Ancient: the town of Maaloula, north of Damascus, which has several churches and monasteries, including the convent of Mar Takla. It is known as one...

THE 12 Greek Orthodox nuns who last week were taken at gunpoint by Islamist fighters from their convent in the small town of Maaloula, north of Damascus (News, 6 December), are alive and well.

The nuns have appeared in a video, in which they spoke of being in good health. They also denied that they had been kidnapped. Islamist fighters, after recapturing the town from the Syrian army, took the nuns and three other women from the Mar Takla convent to the town of Yabroud near by.

Arab media reports towards the end of last week suggested that the group of women were being held hostage, and that the Islamist rebels were demanding the release of about 1000 female detainees in government custody.
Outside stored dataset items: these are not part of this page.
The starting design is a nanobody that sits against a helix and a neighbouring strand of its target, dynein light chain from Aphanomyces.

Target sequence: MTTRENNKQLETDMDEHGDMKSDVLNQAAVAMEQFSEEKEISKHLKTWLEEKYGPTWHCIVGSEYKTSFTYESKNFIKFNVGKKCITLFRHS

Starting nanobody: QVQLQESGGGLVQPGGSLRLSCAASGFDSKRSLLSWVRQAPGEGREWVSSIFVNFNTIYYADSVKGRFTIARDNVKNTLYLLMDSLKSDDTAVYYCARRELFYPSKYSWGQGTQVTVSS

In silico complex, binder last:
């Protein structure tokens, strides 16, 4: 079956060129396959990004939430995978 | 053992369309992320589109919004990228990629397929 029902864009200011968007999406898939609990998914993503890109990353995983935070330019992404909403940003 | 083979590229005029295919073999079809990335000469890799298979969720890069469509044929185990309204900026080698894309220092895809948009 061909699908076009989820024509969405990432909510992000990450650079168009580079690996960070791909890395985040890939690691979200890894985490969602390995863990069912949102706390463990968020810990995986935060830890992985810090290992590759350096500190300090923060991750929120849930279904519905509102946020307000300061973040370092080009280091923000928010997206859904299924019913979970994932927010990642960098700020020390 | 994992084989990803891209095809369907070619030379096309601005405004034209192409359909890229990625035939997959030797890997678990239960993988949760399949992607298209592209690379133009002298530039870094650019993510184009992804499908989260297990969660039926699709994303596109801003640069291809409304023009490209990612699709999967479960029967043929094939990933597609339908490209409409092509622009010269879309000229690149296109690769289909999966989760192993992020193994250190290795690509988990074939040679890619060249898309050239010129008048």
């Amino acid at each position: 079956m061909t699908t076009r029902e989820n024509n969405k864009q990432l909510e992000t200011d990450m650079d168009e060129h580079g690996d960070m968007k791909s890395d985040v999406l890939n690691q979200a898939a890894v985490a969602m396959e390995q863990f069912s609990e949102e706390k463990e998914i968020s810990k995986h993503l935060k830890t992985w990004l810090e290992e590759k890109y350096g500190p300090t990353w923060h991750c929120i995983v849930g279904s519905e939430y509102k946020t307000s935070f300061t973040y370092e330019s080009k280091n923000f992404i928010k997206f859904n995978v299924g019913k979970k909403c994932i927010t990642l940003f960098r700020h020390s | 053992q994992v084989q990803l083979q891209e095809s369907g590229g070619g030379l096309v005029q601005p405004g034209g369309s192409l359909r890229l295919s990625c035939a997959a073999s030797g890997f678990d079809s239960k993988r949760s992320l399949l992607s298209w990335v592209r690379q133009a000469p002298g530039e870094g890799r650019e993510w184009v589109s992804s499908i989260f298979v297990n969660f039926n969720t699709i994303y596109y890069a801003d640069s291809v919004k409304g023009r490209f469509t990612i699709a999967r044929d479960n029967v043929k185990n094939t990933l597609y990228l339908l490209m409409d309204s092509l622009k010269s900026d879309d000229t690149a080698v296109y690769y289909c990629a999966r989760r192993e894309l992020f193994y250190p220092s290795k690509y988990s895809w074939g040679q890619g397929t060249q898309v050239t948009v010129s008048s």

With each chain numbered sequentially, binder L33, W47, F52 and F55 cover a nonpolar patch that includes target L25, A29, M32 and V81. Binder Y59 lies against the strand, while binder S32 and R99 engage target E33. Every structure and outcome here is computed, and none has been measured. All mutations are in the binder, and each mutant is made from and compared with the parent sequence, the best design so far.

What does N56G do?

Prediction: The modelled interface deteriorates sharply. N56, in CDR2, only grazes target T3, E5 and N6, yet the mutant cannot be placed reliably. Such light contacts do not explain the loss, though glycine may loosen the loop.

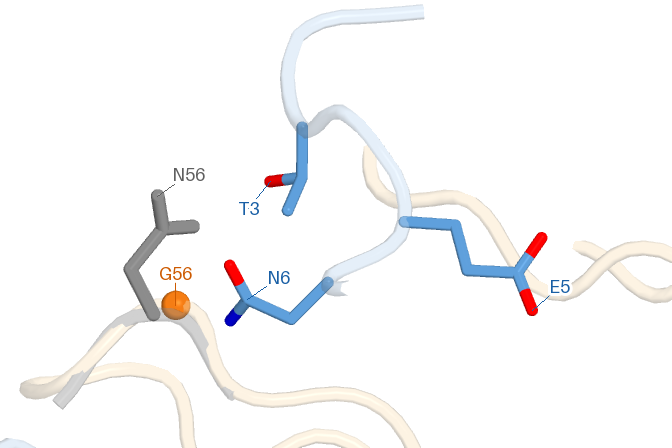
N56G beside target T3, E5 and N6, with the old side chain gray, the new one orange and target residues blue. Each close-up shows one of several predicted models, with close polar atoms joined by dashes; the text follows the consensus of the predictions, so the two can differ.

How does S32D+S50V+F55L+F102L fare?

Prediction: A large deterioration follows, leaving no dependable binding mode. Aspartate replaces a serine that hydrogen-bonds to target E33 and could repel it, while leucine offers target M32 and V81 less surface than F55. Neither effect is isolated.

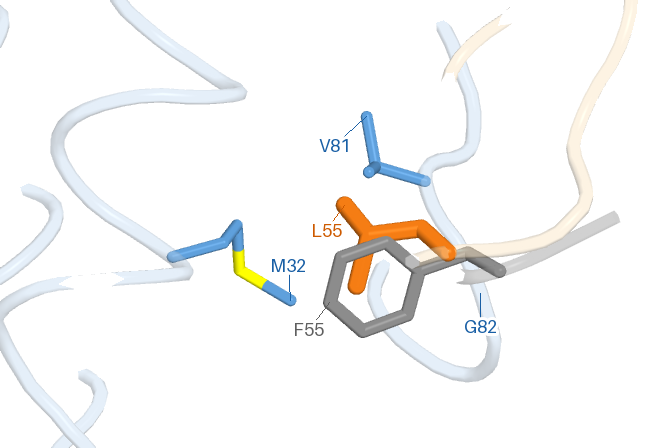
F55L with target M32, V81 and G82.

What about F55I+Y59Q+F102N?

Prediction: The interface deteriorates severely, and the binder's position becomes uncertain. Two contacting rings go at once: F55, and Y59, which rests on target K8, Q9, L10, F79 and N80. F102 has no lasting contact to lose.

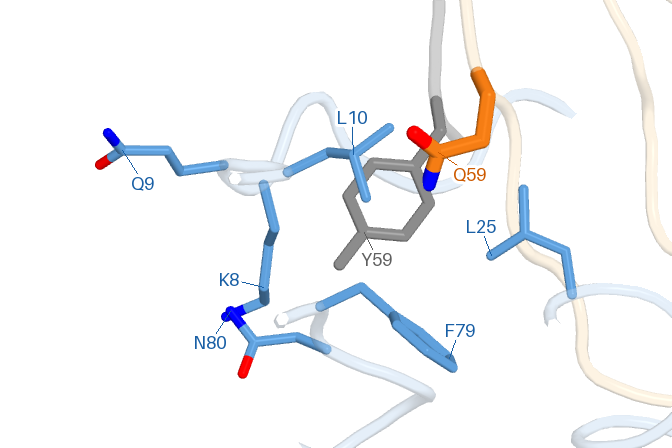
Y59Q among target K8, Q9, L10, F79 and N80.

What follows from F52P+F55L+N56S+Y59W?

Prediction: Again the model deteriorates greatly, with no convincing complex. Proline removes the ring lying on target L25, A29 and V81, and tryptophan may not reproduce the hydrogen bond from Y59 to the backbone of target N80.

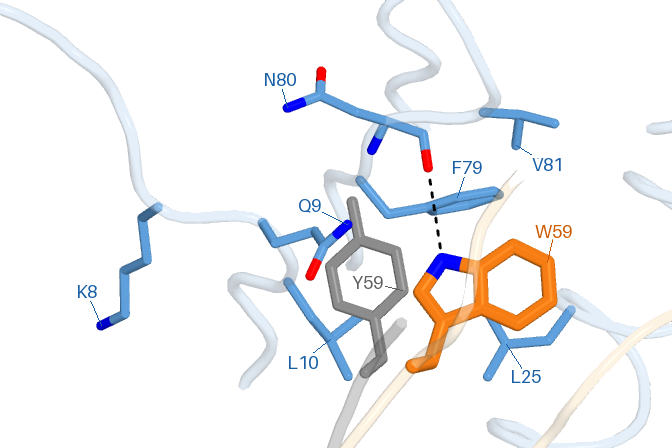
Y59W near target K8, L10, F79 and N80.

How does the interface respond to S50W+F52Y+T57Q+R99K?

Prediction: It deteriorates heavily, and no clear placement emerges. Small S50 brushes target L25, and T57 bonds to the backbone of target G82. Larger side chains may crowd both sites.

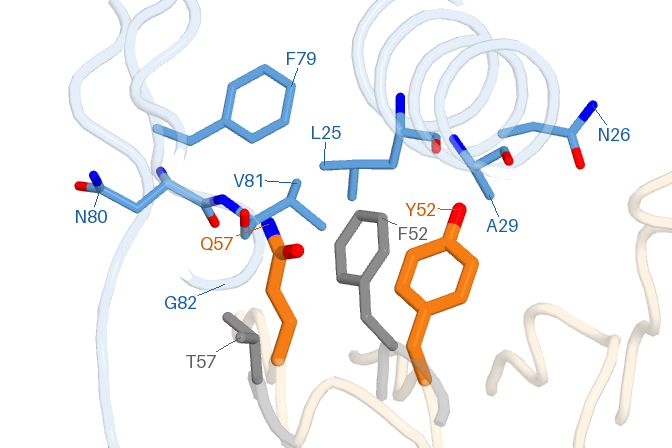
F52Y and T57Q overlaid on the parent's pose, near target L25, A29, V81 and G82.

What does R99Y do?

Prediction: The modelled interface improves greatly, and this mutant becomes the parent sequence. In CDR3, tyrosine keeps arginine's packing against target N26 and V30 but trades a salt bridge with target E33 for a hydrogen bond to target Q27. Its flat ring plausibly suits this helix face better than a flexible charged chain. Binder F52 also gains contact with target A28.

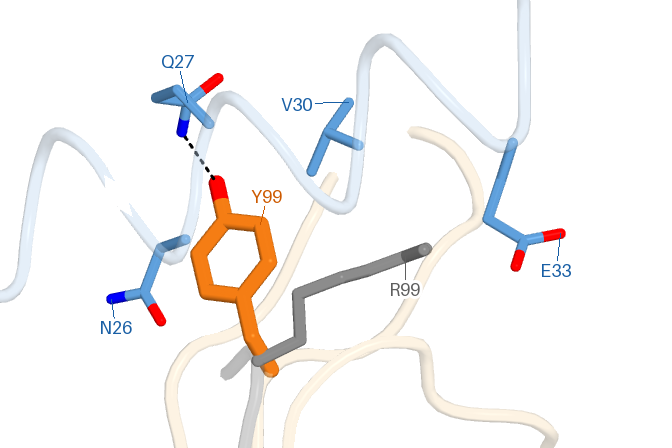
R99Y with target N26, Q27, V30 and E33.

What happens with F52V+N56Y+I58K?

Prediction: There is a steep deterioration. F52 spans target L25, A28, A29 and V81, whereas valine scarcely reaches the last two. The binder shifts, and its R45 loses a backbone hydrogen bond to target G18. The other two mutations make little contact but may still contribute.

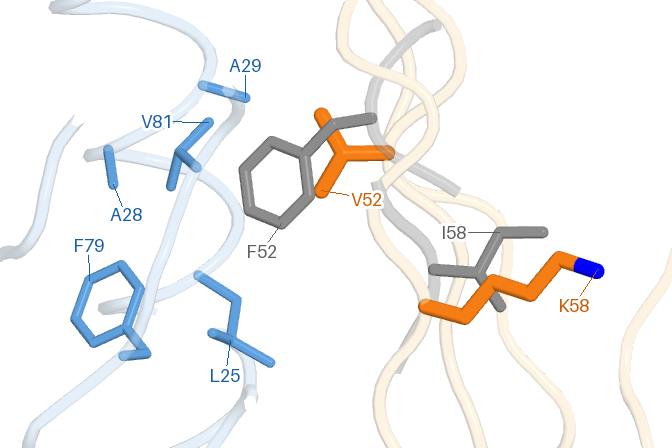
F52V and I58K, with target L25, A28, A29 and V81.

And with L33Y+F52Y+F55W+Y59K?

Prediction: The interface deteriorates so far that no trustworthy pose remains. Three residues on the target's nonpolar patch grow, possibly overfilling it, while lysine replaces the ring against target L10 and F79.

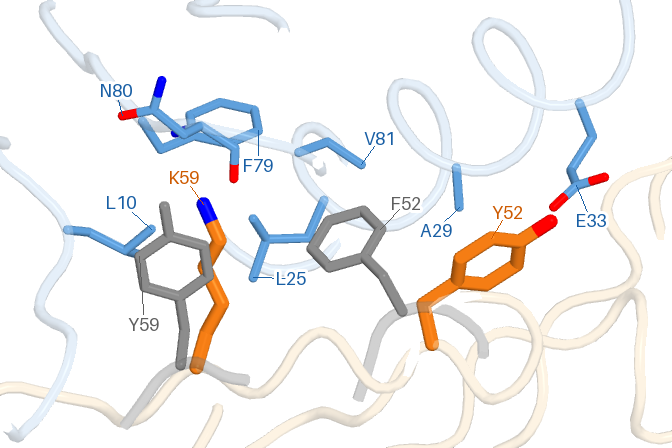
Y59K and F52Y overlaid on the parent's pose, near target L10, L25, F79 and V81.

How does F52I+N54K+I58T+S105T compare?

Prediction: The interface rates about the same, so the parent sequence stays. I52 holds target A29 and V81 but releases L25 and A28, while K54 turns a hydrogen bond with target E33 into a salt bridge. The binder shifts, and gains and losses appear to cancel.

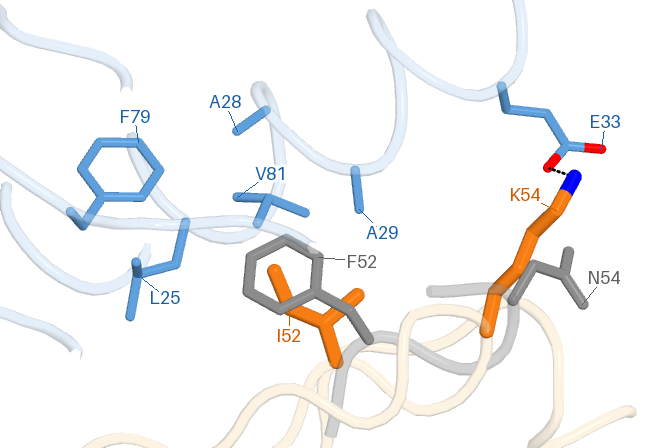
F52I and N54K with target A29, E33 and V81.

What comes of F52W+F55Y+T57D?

But the video, broadcast by al-Jazeera television at the weekend, showed the Mother Superior of Mar Takla, Pelagia Sayaf, along with other nuns, sitting on sofas around a room.
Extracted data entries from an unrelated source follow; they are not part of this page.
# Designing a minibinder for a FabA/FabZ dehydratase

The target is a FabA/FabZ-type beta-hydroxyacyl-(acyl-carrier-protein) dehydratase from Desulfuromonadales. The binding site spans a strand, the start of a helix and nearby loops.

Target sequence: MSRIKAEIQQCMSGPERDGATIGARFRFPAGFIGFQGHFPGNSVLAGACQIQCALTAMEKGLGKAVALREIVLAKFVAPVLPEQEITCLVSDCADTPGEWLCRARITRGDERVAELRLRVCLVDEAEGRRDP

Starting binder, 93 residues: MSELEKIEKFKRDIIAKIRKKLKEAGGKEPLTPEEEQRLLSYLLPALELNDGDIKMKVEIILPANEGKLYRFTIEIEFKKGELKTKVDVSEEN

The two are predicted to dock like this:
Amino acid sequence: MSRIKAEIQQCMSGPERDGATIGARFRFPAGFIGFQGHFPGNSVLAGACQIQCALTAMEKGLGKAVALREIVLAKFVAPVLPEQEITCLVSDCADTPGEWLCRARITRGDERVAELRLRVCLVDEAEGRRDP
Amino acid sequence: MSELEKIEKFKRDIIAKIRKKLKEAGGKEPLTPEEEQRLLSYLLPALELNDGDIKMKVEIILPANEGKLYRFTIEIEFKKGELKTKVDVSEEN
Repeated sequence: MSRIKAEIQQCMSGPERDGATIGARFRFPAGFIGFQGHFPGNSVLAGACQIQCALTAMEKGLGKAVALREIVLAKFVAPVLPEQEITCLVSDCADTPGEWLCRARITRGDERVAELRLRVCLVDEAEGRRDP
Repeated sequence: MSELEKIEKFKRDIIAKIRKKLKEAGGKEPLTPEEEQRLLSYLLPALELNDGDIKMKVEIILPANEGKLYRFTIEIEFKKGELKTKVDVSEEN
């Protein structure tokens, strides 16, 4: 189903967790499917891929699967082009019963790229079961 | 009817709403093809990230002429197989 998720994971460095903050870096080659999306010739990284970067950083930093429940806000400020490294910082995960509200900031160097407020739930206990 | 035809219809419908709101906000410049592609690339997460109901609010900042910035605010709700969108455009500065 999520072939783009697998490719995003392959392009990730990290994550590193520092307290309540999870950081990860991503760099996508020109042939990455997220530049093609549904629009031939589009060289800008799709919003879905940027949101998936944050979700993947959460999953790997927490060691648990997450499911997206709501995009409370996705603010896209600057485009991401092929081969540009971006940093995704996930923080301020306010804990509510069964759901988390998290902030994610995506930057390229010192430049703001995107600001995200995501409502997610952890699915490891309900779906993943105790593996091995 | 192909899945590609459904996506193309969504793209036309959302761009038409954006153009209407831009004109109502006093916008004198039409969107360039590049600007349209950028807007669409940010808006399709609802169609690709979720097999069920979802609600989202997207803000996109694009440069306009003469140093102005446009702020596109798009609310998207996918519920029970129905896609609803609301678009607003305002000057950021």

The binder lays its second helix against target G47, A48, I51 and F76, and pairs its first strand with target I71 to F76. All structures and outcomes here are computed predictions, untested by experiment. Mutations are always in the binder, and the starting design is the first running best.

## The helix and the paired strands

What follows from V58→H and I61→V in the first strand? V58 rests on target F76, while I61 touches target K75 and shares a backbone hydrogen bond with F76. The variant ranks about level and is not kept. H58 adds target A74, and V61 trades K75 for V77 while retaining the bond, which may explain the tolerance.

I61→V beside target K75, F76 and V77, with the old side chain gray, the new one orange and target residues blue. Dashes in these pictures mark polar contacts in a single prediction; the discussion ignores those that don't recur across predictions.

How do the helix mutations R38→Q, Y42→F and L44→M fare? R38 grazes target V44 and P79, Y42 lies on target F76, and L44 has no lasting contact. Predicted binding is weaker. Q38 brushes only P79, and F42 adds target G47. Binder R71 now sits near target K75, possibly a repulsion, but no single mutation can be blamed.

One of the nuns said that it was untrue that they were being held hostage: they had been escorted out of Maaloula to escape the fighting. Another nun said that the Islamist fighters were treating the Sisters well: "They brought us from the convent, out from under the shelling. . . They rescued us, and we're very happy with them."

It was not clear from the video whether or not the women were speaking freely or under duress.

A further question mark hangs over the fate of about 15 young female orphans who had been cared for by the nuns at Mar Takla. Nicola Caines, from Kinver, in Staffordshire, contacted the Church Times this week to say that she visited the convent in April 2011, just as the violence in Syria was beginning, as part of a pilgrimage group. The pilgrims met Mother Pelagia and some of the nuns.

Ms Caines recalls that "they received us with great hospitality, and also took us around the orphanage they ran for girls with no means of support. These girls had not much of a chance in life, some of them being simply . . . rejected by their families.

"I am obviously worried about the safety of Mother Pelagia and her nuns, but I am also deeply concerned about what has become of the girls they were caring for."

The fate of Christians in Syria as a whole was highlighted on Tuesday - International Human Rights Day - by a petition organised by the advocacy group Open Doors, which was delivered simultaneously in New York to the missions of the five permanent members of the UN Security Council, and to many of their embassies abroad - as well as to 10 Downing Street, and the Foreign Office in London.